**TASK DESCRIPTION**. Your answer should be the records, copied exactly, with the pictures removed.

»»

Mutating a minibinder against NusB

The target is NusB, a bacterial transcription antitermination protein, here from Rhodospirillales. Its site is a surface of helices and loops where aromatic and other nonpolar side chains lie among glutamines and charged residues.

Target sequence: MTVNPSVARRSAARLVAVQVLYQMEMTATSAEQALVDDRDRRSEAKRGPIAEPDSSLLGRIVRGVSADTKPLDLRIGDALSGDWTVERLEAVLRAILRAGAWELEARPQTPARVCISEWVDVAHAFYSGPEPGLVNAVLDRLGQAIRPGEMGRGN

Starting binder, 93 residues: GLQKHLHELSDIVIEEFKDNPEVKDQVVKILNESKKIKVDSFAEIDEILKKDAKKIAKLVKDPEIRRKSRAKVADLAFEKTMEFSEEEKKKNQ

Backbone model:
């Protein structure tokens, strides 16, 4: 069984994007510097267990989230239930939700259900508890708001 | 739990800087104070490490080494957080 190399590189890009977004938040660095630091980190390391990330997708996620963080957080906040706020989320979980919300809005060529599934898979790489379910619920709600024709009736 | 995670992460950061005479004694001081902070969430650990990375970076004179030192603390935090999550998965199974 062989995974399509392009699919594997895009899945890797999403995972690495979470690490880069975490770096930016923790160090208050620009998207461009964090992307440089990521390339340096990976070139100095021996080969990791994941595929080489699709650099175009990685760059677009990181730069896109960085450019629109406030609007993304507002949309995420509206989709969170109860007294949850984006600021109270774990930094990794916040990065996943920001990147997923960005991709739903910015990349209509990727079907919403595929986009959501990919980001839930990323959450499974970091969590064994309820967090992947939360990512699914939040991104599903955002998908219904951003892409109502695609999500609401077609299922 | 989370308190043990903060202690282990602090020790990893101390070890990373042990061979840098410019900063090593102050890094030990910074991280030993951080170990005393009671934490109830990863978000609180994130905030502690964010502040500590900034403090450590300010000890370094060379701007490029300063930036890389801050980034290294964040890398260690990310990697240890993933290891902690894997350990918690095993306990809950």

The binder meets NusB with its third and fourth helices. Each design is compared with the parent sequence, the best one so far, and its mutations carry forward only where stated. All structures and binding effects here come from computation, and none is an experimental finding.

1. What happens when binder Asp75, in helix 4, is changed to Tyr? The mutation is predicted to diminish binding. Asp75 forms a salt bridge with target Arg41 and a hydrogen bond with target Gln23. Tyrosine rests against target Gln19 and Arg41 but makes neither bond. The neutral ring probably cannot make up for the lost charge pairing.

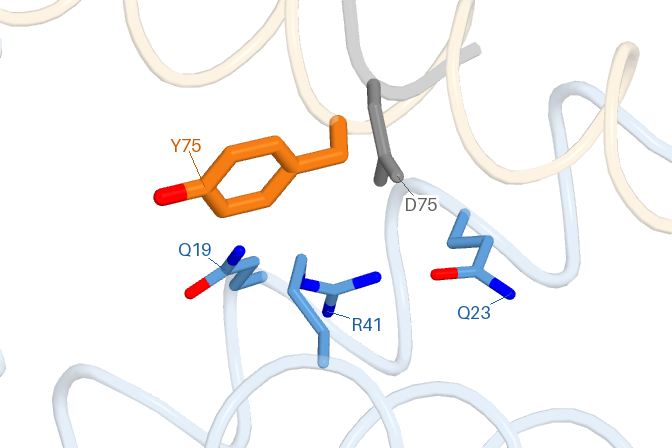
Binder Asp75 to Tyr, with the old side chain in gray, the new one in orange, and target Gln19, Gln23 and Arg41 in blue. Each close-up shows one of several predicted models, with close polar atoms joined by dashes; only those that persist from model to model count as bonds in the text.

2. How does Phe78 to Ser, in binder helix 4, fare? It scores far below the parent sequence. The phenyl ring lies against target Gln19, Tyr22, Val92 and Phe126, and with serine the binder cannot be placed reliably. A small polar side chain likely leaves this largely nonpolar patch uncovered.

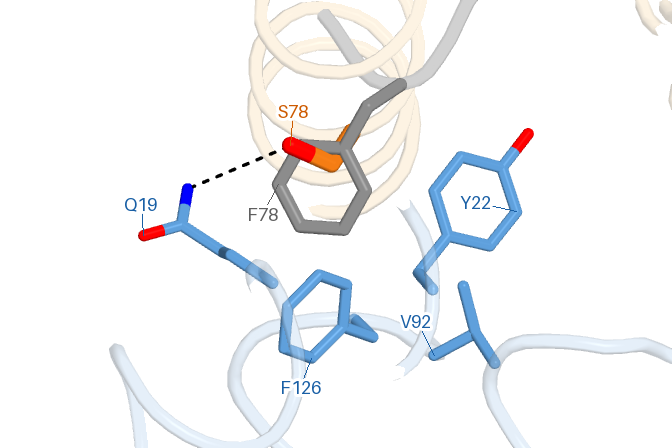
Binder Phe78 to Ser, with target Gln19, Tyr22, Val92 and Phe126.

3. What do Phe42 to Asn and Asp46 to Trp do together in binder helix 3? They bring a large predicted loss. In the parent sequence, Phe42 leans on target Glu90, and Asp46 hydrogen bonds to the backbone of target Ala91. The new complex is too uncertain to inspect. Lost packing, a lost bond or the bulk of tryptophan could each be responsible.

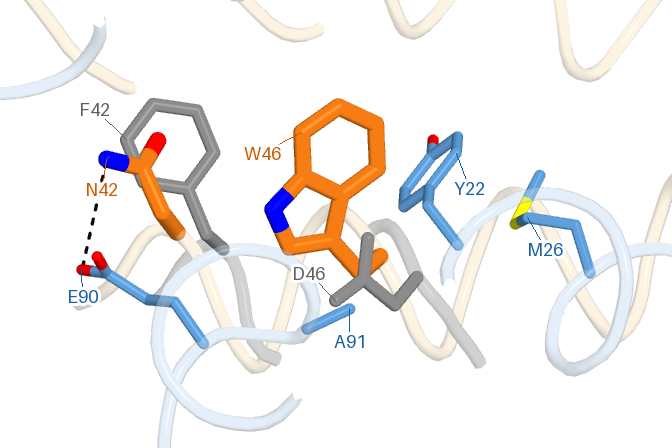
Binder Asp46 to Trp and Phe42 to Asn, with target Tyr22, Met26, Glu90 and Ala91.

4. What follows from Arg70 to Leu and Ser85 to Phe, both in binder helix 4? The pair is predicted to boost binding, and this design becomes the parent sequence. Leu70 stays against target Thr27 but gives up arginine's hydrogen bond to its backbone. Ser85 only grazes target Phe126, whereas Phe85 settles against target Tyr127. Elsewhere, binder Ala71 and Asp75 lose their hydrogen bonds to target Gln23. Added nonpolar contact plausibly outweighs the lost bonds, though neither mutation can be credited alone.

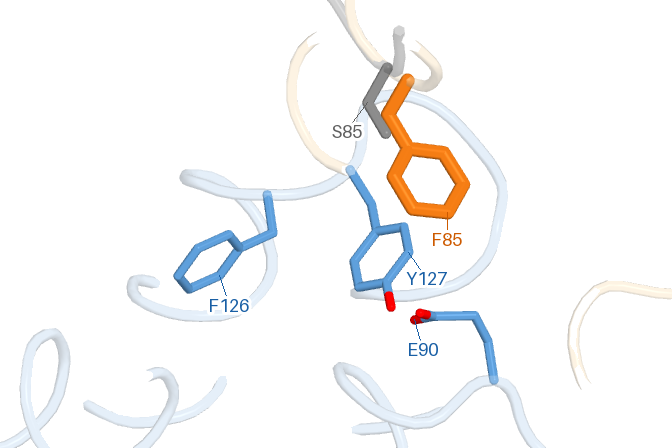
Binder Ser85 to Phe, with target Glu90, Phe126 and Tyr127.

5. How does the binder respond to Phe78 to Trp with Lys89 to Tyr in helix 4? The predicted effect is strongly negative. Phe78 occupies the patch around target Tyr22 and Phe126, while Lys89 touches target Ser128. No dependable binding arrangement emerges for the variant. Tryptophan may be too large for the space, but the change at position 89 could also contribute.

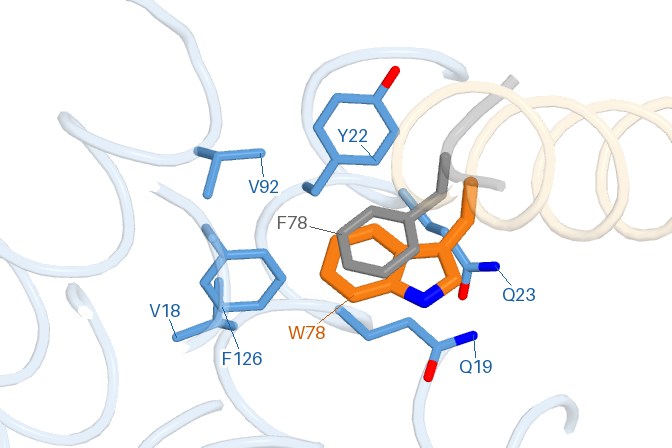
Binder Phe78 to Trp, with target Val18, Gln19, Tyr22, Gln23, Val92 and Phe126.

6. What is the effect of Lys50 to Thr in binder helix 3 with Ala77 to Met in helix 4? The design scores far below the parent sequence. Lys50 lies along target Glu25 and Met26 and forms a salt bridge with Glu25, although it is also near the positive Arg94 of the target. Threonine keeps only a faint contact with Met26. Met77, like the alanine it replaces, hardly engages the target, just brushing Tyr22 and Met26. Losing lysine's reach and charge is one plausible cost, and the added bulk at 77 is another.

««

**WRITTEN ANSWER**.
Mutating a minibinder against NusB

The target is NusB, a bacterial transcription antitermination protein, here from Rhodospirillales. Its site is a surface of helices and loops where aromatic and other nonpolar side chains lie among glutamines and charged residues.

Target sequence: MTVNPSVARRSAARLVAVQVLYQMEMTATSAEQALVDDRDRRSEAKRGPIAEPDSSLLGRIVRGVSADTKPLDLRIGDALSGDWTVERLEAVLRAILRAGAWELEARPQTPARVCISEWVDVAHAFYSGPEPGLVNAVLDRLGQAIRPGEMGRGN

Starting binder, 93 residues: GLQKHLHELSDIVIEEFKDNPEVKDQVVKILNESKKIKVDSFAEIDEILKKDAKKIAKLVKDPEIRRKSRAKVADLAFEKTMEFSEEEKKKNQ

Backbone model:
């Protein structure tokens, strides 16, 4: 069984994007510097267990989230239930939700259900508890708001 | 739990800087104070490490080494957080 190399590189890009977004938040660095630091980190390391990330997708996620963080957080906040706020989320979980919300809005060529599934898979790489379910619920709600024709009736 | 995670992460950061005479004694001081902070969430650990990375970076004179030192603390935090999550998965199974 062989995974399509392009699919594997895009899945890797999403995972690495979470690490880069975490770096930016923790160090208050620009998207461009964090992307440089990521390339340096990976070139100095021996080969990791994941595929080489699709650099175009990685760059677009990181730069896109960085450019629109406030609007993304507002949309995420509206989709969170109860007294949850984006600021109270774990930094990794916040990065996943920001990147997923960005991709739903910015990349209509990727079907919403595929986009959501990919980001839930990323959450499974970091969590064994309820967090992947939360990512699914939040991104599903955002998908219904951003892409109502695609999500609401077609299922 | 989370308190043990903060202690282990602090020790990893101390070890990373042990061979840098410019900063090593102050890094030990910074991280030993951080170990005393009671934490109830990863978000609180994130905030502690964010502040500590900034403090450590300010000890370094060379701007490029300063930036890389801050980034290294964040890398260690990310990697240890993933290891902690894997350990918690095993306990809950």

The binder meets NusB with its third and fourth helices. Each design is compared with the parent sequence, the best one so far, and its mutations carry forward only where stated. All structures and binding effects here come from computation, and none is an experimental finding.

1. What happens when binder Asp75, in helix 4, is changed to Tyr? The mutation is predicted to diminish binding. Asp75 forms a salt bridge with target Arg41 and a hydrogen bond with target Gln23. Tyrosine rests against target Gln19 and Arg41 but makes neither bond. The neutral ring probably cannot make up for the lost charge pairing.

Binder Asp75 to Tyr, with the old side chain in gray, the new one in orange, and target Gln19, Gln23 and Arg41 in blue. Each close-up shows one of several predicted models, with close polar atoms joined by dashes; only those that persist from model to model count as bonds in the text.

2. How does Phe78 to Ser, in binder helix 4, fare? It scores far below the parent sequence. The phenyl ring lies against target Gln19, Tyr22, Val92 and Phe126, and with serine the binder cannot be placed reliably. A small polar side chain likely leaves this largely nonpolar patch uncovered.

Binder Phe78 to Ser, with target Gln19, Tyr22, Val92 and Phe126.

3. What do Phe42 to Asn and Asp46 to Trp do together in binder helix 3? They bring a large predicted loss. In the parent sequence, Phe42 leans on target Glu90, and Asp46 hydrogen bonds to the backbone of target Ala91. The new complex is too uncertain to inspect. Lost packing, a lost bond or the bulk of tryptophan could each be responsible.

Binder Asp46 to Trp and Phe42 to Asn, with target Tyr22, Met26, Glu90 and Ala91.

4. What follows from Arg70 to Leu and Ser85 to Phe, both in binder helix 4? The pair is predicted to boost binding, and this design becomes the parent sequence. Leu70 stays against target Thr27 but gives up arginine's hydrogen bond to its backbone. Ser85 only grazes target Phe126, whereas Phe85 settles against target Tyr127. Elsewhere, binder Ala71 and Asp75 lose their hydrogen bonds to target Gln23. Added nonpolar contact plausibly outweighs the lost bonds, though neither mutation can be credited alone.

Binder Ser85 to Phe, with target Glu90, Phe126 and Tyr127.

5. How does the binder respond to Phe78 to Trp with Lys89 to Tyr in helix 4? The predicted effect is strongly negative. Phe78 occupies the patch around target Tyr22 and Phe126, while Lys89 touches target Ser128. No dependable binding arrangement emerges for the variant. Tryptophan may be too large for the space, but the change at position 89 could also contribute.

Binder Phe78 to Trp, with target Val18, Gln19, Tyr22, Gln23, Val92 and Phe126.

6. What is the effect of Lys50 to Thr in binder helix 3 with Ala77 to Met in helix 4? The design scores far below the parent sequence. Lys50 lies along target Glu25 and Met26 and forms a salt bridge with Glu25, although it is also near the positive Arg94 of the target. Threonine keeps only a faint contact with Met26. Met77, like the alanine it replaces, hardly engages the target, just brushing Tyr22 and Met26. Losing lysine's reach and charge is one plausible cost, and the added bulk at 77 is another.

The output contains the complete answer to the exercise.